登壇したローバー氏は、YouTuberになったことについて「NBAを辞めてFoot Locker(スニーカーストア)で働き始めたと思われただろう」と語り始め、そして卒業生たちに人生に関する3つのアドバイスを贈った。

1つは「素朴に楽観主義を受け入れること」。大学に入学した時、待ち受ける困難を知らず、楽観的に大学生活を思い描いていたはず。もし入学時に全てを理解していたら警戒して、最初の一歩すら踏み出せなかったかもしれない。良い意味で素朴であれば、未来に対する楽観的な視点を容易に持てる。それは人生の重要な決断を下す際の助けとなり得る。「"結果を知ってから決めたい"と思っても、本当の結果はわからないものです」と述べた。

2つ目のアドバイスは、「失敗をポジティブにとらえて学びとること」。彼はこの考え方を、ビデオゲームで失敗してもあきらめずにそのレベルを克服する経験にたとえた。ゲームはゲームオーバーになっても終わりではなく、失敗から学び、やり直しながら上達してクリアできなかったステージを攻略する。「人生は岩が点在する大きな川を渡ろうとするようなものです」と述べた。

渡り切る上で濡れることは避けられないし、ある岩に飛び移れずに引き返すこともある。川に落ちてやり直すことも。それはゲームと同様、「バグではなく、組み込まれたフィーチャーなのです」と指摘した。ゲームなら失敗を深刻に考えすぎず、積極的に試して学びながら攻略するだろう。「失敗を枠組みに入れること(frame failure:失敗を正しく捉える)」が大切だとアドバイスした。

3つ目のアドバイスは、友人、家族、同僚との関係を育むこと、そして人の良さを信じること。「高速道路で誰かに割り込まれたとしても、必ずしもあなたを狙っていたわけではないことを思い出してください。もしかしたらお腹の具合が悪くて急いでいただけかもしれません」と笑わせた。そして「人間関係には確証バイアスを積極的に適用すべき」と勧めた。友人や家族に善意があると仮定し、彼らがいてくれて幸運だと自分に言い聞かせることで、脳はそれを裏付ける証拠を見つけようと自然に働く。人は協力的な生き物であり、良好な人間関係が個人の成長の大きな源になる。

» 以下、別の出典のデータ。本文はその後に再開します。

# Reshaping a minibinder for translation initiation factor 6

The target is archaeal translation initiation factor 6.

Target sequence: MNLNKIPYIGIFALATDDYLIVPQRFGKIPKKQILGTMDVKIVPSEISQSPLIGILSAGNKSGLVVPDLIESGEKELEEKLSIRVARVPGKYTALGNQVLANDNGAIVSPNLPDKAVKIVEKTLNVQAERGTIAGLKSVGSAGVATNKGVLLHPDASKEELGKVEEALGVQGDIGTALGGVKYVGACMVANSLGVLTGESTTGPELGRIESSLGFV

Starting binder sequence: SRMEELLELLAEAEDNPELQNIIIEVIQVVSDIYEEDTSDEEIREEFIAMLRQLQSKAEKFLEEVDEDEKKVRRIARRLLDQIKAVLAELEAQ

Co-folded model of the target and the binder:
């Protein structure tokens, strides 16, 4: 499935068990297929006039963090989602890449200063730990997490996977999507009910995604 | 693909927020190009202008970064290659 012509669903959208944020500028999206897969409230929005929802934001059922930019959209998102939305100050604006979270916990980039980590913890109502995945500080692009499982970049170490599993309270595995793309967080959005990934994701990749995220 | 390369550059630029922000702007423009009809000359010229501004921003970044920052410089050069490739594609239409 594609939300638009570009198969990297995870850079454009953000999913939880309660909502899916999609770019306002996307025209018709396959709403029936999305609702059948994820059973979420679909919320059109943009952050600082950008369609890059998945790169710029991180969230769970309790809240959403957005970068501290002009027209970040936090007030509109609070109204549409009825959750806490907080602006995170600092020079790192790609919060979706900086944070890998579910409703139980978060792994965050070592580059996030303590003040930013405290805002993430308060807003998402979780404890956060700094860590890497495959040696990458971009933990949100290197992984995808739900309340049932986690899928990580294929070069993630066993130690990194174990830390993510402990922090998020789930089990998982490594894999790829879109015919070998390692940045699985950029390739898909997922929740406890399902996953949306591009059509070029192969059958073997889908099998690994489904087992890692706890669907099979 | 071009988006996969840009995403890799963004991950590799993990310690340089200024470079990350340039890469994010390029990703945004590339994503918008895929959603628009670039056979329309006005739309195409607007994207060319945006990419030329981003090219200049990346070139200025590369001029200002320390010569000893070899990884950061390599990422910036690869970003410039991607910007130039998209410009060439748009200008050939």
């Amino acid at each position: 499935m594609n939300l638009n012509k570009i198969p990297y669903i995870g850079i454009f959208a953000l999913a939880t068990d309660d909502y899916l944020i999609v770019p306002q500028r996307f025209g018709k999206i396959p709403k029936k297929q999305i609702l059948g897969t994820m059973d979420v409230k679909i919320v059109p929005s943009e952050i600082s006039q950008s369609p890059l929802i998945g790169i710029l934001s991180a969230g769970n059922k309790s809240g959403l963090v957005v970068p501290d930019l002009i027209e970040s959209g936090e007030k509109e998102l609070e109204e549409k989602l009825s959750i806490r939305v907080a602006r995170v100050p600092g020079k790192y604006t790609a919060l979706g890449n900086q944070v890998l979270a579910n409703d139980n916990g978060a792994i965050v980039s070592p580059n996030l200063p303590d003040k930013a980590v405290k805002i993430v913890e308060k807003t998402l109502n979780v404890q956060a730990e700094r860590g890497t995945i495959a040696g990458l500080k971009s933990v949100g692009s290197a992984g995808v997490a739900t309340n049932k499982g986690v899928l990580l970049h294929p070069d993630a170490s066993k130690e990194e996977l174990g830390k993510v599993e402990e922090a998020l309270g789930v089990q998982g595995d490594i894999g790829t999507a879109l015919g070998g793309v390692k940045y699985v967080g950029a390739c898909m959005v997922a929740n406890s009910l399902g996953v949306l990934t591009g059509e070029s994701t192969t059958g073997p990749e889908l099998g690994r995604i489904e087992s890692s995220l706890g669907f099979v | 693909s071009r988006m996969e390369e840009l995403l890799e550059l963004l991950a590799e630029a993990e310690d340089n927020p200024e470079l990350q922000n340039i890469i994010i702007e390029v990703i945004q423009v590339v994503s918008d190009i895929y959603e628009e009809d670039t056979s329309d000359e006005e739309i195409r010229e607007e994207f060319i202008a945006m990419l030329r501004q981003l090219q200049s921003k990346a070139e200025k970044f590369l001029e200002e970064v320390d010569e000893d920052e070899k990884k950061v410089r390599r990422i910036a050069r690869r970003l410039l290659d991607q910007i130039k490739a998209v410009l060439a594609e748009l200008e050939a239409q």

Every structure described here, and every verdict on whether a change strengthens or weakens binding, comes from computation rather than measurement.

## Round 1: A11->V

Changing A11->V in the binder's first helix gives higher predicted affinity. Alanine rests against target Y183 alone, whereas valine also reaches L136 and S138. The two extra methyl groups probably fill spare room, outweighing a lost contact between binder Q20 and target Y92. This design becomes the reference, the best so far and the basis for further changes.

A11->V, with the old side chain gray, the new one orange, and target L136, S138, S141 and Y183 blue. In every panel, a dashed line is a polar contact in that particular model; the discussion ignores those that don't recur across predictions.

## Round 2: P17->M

最後にワンモアシングとして、「時折、遊び心のあるアナーキーな行動をとること」を挙げた。「帽子を空中に投げることは誰にでもできます。どこの卒業式でも見られる光景です。でも、それを実際に飛べるようにした人はほとんどいません」と、DIY系YouTuberらしくドローンを使ってキャップを空に飛行させ、卒業生からスタンディングオベーションを浴びた。

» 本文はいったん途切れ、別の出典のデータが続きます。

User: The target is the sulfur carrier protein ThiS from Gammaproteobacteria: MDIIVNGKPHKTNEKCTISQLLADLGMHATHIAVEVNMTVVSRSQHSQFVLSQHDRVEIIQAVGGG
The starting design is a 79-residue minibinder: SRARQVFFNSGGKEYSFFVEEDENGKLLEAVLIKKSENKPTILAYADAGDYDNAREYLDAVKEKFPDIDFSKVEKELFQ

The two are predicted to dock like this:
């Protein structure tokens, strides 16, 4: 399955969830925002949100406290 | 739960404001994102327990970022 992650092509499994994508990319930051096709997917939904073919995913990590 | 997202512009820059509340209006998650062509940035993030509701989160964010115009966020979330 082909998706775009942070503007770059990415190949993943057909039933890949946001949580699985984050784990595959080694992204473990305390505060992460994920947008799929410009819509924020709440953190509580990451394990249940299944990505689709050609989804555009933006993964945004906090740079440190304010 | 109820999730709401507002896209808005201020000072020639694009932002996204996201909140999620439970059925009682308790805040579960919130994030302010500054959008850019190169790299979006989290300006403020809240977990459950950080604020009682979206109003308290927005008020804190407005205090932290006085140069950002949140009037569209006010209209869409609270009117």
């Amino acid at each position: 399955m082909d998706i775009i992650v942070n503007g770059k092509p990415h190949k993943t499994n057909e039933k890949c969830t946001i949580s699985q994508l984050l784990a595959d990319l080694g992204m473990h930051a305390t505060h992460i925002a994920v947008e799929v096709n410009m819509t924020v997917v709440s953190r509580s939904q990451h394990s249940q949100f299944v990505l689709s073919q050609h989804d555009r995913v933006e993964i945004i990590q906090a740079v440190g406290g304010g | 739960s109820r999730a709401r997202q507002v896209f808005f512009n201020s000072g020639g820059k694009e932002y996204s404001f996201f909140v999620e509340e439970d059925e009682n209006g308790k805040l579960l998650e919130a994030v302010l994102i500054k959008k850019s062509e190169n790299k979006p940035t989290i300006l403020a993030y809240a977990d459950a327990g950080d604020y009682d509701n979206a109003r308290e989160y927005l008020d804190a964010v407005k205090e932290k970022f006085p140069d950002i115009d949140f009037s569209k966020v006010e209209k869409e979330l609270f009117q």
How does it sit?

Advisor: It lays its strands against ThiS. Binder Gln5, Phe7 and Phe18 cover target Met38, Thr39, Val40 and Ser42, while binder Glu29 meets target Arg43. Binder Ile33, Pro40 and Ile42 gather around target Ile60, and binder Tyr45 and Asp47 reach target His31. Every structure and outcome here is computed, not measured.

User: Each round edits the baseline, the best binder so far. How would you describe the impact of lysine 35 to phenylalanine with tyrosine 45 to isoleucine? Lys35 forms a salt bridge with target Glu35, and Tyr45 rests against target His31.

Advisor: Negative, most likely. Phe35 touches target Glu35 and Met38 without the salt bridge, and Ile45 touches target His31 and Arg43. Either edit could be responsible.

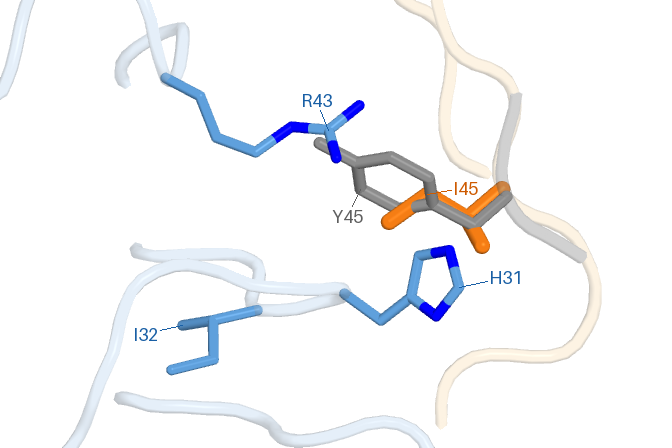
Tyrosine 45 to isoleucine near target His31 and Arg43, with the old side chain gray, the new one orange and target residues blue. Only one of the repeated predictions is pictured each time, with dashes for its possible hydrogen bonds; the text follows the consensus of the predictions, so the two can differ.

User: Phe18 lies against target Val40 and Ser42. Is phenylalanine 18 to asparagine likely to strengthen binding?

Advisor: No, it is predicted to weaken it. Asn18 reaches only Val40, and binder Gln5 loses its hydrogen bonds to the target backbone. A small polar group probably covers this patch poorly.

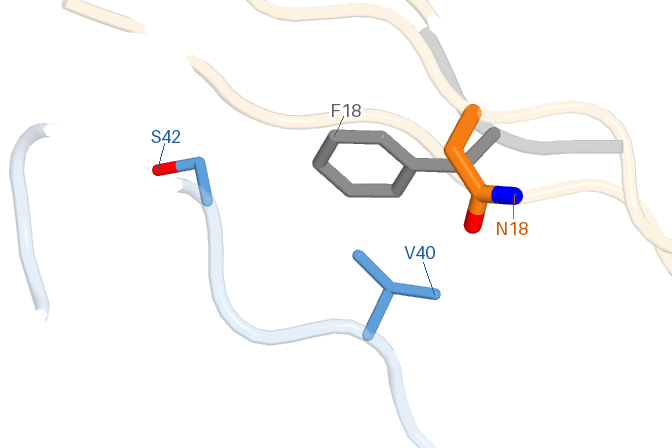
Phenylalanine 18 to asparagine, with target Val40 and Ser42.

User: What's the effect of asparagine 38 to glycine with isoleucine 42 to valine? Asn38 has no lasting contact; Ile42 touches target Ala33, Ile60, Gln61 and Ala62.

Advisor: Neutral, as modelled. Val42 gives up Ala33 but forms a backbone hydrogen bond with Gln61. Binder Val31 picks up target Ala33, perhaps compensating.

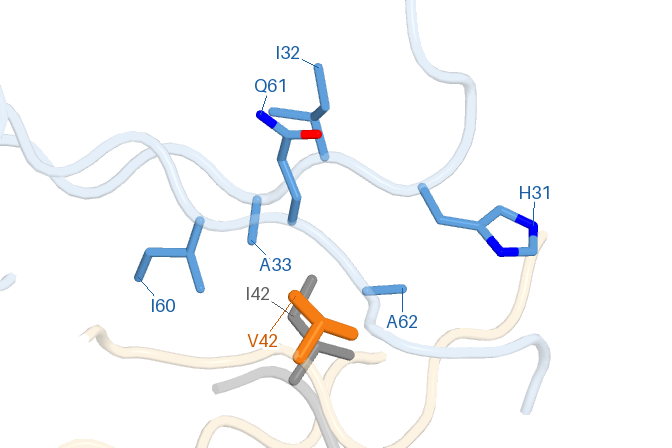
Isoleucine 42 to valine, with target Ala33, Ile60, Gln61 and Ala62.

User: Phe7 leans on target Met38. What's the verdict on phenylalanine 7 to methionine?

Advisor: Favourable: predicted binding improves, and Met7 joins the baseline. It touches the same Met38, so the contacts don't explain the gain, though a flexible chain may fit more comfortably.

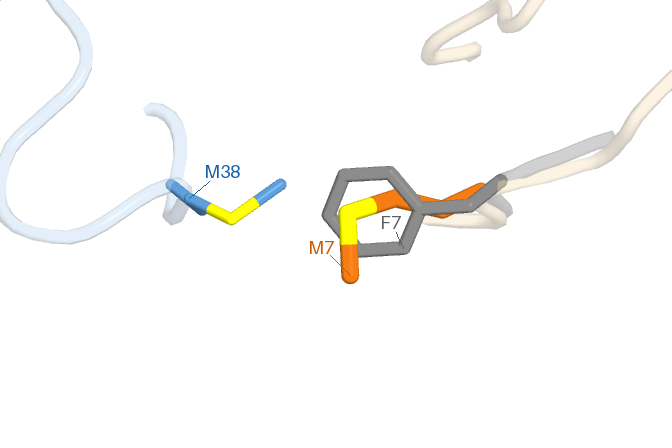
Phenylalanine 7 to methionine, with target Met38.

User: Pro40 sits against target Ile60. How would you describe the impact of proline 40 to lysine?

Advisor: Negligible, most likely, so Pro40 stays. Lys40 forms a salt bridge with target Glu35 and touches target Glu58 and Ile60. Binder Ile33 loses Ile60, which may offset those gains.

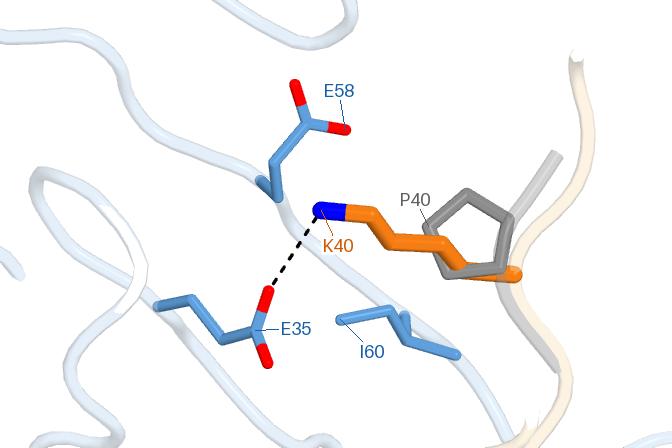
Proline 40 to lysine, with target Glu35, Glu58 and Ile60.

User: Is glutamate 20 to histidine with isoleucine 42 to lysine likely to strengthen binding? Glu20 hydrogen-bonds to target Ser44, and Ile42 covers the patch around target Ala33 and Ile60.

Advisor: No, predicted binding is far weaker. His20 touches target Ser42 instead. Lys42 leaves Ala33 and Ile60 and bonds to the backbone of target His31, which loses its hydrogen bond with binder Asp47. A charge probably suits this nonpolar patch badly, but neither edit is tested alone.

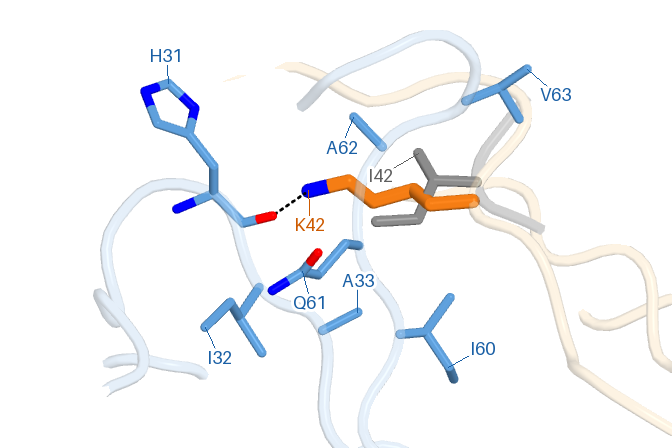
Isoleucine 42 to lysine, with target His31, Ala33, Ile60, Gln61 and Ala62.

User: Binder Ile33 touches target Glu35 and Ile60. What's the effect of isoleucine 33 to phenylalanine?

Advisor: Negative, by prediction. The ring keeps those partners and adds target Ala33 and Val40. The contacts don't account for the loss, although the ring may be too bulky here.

ただ文字にするだけでは伝わりにくいと思うが、ローバー氏のスピーチは音楽とサウンドで話のポイントを盛り上げ、聴衆(Z世代の卒業生)の興味をひく比喩やジョークを散りばめ、偉ぶらない語り口で、まるで彼のYouTubeビデオを見ているかのようなスピーチだった。

ミレニアルズやZ世代は目的意識や問題意識が高いと言われている。しかし、COVID-19禍と景気減速期の影響を受けるZ世代は安定志向が強く、失敗を恐れる傾向が強いとも言われている。SemrushがCNBCに提供したデータによると、2021年1月から2023年3月のインターンシップ先で最も人気があったのは「アカウンタント(会計士)」。「エンジニア」は5位だった。

北アリゾナ大学(NAU)の卒業式で、ビル・ゲイツ氏が「卒業式で聞きたかったが、聞けなかった5つのこと」というスピーチを行った。同氏のZ世代の卒業生へのメッセージは以下の5つだった。

  • あなたの人生は一幕劇ではない(何度でも決断できる)
  • 混乱するほど賢いことはない
  • 問題を解決する仕事に挑め
  • 友情の力を過小評価するな
  • 自分に甘くても、怠け者ではない(仕事と人生のバランスを保て)

多くのアドバイスがローバー氏とアドバイスと重なる。ゲイツ氏は自分の世代の価値観を押し付けるのではなく、時代に合わせて価値観をアップデートし、その上で卒業生にアドバイスしている。内容は現役バリバリの起業家のスピーチのようであり、ゲイツ氏の若さと柔軟性に驚かされた。しかし、メッセージを受け取るZ世代へのデリバリー(伝える技術)という点では、さすがに現役YouTuberのテクニックとZ世代の共感を得る同時代性に軍配が上がる。